The following press release from the Royal Swedish Academy of Sciences describes Edelman's work

“Antibodies is the collective name of a group of blood proteins that play an important part in the defense against infections and in the development of several different diseases. Up to the year 1959 our knowledge of their nature and mode of function was very vague and incomplete, in spite of a century of research. This year, however, Edelman and Porter independently presented the first results of investigations that within a few years were to lead to a practically complete clarification of the most essential questions concerning the nature of these substances.

Antibodies form giant molecules and for this reason a study of them is difficult. In order as far as possible to facilitate their task both scientists looked for methods to split the large molecules into well defined fragments that, it was hoped, would prove to be more easily handled.

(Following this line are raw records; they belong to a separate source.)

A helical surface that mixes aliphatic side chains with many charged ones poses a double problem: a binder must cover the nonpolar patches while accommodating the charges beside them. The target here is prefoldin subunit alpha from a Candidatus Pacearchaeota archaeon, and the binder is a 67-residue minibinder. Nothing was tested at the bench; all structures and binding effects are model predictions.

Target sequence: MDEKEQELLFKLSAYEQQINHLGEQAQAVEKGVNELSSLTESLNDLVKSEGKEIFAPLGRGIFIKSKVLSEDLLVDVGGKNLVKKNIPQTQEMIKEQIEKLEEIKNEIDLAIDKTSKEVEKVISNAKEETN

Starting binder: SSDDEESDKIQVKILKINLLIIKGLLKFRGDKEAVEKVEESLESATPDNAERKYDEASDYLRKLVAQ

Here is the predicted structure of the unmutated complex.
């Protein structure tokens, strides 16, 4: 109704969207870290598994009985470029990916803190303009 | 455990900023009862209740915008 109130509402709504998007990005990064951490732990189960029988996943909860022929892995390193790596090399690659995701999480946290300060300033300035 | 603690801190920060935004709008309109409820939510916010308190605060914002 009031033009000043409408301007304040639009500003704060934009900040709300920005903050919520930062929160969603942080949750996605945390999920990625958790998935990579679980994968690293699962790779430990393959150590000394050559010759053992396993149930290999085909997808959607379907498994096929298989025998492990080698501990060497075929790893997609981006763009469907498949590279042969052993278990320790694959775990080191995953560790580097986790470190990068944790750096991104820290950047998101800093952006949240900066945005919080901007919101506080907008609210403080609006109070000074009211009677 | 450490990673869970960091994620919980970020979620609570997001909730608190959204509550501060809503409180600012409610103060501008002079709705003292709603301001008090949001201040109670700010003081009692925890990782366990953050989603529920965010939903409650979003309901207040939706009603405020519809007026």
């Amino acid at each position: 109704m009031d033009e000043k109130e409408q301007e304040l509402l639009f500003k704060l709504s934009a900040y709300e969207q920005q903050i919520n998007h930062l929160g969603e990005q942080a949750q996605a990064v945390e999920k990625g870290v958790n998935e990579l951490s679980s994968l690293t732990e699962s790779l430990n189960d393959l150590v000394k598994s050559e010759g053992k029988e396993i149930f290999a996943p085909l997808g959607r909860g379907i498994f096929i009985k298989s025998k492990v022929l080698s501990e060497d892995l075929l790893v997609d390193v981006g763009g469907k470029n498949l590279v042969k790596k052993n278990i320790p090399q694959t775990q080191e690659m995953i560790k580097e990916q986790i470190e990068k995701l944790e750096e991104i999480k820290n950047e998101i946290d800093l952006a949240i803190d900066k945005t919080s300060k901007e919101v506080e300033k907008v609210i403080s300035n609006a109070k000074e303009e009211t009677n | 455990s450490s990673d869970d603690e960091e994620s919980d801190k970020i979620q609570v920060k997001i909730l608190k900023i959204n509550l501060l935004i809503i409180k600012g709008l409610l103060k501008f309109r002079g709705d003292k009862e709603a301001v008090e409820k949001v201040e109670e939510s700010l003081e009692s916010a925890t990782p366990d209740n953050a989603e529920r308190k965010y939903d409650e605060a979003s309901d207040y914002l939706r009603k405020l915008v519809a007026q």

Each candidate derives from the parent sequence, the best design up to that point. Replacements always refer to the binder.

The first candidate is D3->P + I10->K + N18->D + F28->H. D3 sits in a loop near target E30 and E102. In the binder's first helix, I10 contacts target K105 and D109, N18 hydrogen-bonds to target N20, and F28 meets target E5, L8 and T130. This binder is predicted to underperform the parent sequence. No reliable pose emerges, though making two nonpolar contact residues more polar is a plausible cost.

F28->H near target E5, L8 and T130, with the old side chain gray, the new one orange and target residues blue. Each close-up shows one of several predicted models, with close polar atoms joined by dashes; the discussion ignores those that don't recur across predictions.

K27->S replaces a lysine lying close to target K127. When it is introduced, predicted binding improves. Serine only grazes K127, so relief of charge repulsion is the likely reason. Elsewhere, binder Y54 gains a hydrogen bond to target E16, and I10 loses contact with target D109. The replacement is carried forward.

Porter aimed at separation of those parts of the molecule that are responsible for the capacity of the antibody to react specifically and combine with that foreign substance, that antigen to which it is specifically fitted. He found that this indeed could be done with the aid of the protein splitting enzyme papain. For several reasons it had earlier been assured that the most common type of antibody would carry two identical combining sites. Porter in fact found that the molecule split into three fragments, two smaller very similar ones, both with capacity of combining with the antigen, and one larger one lacking this capacity.

Edelman's point of departure was the assumption that the antibody like most biologically active proteins might be composed of a number of chain structures, held together by cross-links of some kind, most probably sulfur bonds. Therefore he tested methods that might cause breaks of such cross-links and he succeeded in dividing the molecule into several separate chains. None of these fragments had retained the specific reactivity of the antibody.

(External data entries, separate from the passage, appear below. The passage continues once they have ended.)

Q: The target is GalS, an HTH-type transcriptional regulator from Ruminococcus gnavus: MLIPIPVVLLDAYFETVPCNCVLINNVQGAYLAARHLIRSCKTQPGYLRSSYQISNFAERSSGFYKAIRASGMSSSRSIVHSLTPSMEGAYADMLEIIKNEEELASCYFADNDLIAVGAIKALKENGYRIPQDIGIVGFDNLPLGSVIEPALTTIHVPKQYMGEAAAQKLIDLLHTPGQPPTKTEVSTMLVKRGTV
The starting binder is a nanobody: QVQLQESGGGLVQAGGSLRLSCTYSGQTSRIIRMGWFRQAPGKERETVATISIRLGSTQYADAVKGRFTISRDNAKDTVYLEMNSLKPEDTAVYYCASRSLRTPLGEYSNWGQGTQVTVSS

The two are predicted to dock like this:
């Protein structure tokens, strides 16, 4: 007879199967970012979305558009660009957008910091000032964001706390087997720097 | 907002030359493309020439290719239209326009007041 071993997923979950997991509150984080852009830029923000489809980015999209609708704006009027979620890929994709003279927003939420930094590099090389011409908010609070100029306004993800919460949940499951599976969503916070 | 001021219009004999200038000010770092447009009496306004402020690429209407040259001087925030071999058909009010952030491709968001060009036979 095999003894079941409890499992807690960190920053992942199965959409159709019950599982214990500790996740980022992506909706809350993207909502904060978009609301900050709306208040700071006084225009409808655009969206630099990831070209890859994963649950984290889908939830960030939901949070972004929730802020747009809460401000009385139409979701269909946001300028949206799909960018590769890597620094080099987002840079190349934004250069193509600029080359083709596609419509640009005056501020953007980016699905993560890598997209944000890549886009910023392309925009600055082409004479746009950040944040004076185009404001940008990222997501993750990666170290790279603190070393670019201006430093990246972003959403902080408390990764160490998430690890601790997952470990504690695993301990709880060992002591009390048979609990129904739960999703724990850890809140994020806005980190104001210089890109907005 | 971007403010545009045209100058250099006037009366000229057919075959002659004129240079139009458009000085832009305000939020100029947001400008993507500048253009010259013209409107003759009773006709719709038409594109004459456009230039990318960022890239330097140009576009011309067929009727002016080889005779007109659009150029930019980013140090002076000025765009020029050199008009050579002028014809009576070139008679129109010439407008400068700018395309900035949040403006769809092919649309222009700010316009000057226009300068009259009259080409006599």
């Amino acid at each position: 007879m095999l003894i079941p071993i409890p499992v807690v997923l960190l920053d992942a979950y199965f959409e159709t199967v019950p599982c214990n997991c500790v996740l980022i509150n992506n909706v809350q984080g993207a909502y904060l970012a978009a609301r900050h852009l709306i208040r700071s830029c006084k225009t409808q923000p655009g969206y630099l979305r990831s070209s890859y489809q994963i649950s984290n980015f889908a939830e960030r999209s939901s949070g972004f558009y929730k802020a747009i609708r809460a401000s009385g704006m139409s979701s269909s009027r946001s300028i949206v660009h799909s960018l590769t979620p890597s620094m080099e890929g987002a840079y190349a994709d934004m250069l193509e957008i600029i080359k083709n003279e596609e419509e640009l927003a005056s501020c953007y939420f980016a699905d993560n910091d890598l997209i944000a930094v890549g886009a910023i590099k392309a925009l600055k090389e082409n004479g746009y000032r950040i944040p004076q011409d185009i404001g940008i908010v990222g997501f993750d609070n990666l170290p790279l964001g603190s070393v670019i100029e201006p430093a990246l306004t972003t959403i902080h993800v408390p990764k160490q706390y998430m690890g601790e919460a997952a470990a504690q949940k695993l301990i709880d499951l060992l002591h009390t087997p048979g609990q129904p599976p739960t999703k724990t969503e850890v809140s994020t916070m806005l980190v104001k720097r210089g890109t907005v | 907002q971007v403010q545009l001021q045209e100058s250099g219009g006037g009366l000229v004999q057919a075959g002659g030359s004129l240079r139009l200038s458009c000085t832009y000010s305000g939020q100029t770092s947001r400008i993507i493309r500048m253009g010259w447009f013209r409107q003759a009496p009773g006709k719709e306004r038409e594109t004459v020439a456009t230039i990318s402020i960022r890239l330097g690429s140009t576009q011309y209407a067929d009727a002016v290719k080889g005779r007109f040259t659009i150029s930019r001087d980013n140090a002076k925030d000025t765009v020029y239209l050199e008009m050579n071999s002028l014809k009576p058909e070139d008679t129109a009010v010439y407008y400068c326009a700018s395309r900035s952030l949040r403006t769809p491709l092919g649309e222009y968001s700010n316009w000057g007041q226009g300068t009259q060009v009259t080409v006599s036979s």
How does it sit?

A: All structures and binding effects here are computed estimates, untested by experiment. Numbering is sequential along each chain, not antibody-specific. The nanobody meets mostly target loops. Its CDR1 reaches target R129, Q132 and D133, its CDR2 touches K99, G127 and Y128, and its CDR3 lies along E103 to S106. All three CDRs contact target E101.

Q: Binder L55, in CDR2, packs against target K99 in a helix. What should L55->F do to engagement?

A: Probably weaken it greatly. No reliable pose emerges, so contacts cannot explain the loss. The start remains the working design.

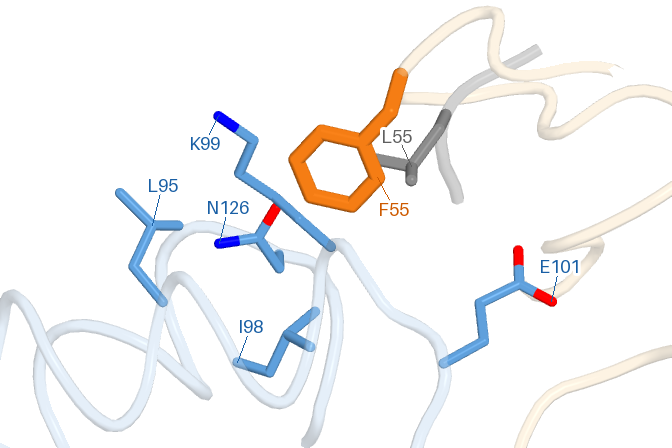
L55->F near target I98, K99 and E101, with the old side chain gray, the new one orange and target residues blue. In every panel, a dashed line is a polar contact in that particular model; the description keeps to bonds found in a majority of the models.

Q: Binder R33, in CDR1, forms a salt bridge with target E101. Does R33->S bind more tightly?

Later both Porter and Edelman could show that the antibody molecule is composed of two pairs of chains, two so-called "light" ones and two about twice as long "heavy" chains. Porter was then able to build a model of the molecule which has since been generally accepted and successively fitted with additional details. According to Porter the antibody molecule is shaped like the letter Y. The two branches are formed each by one light and the fore part of a heavy chain; in the stem the remainder of the heavy chains are to be found. The various chains run side to side, held together by a number of sulfur links. Thus the capacity of specific combination, which is associated with the structure of the tips of the branches, rests on a co-operation between the free ends of the light and the heavy chain, each one by itself inactive.

There exist several main classes of antibodies with different functions and characteristics. All of them carry principally the same kind of light chains, whereas the heavy ones are characteristic of each class. The hind parts of the heavy chains in the stem of the Y determine certain features of the antibodies' behavioral patterns, i.e. the capacity of activating the so-called complement system which for instance can dissolve and destroy cells or microorganisms with which the antibody has reacted. In this region, furthermore, those chemical groups are located which determine whether the antibody will be able to penetrate certain membranes, e. g. through the placenta from mother to fetus.

The impact of Edelman's and Porter's discoveries is explained by the fact that they provided a clear picture of the structure and mode of action of a group of biologically particulary important substances. By this they laid a firm foundation for truly rational research, something that was previously largely lacking in immunology. Their discoveries represent clearly a break-through that immediately incited a fervent research activity the whole world over, in all fields of immunological science, yielding results of practical value for clinical diagnostics and therapy.”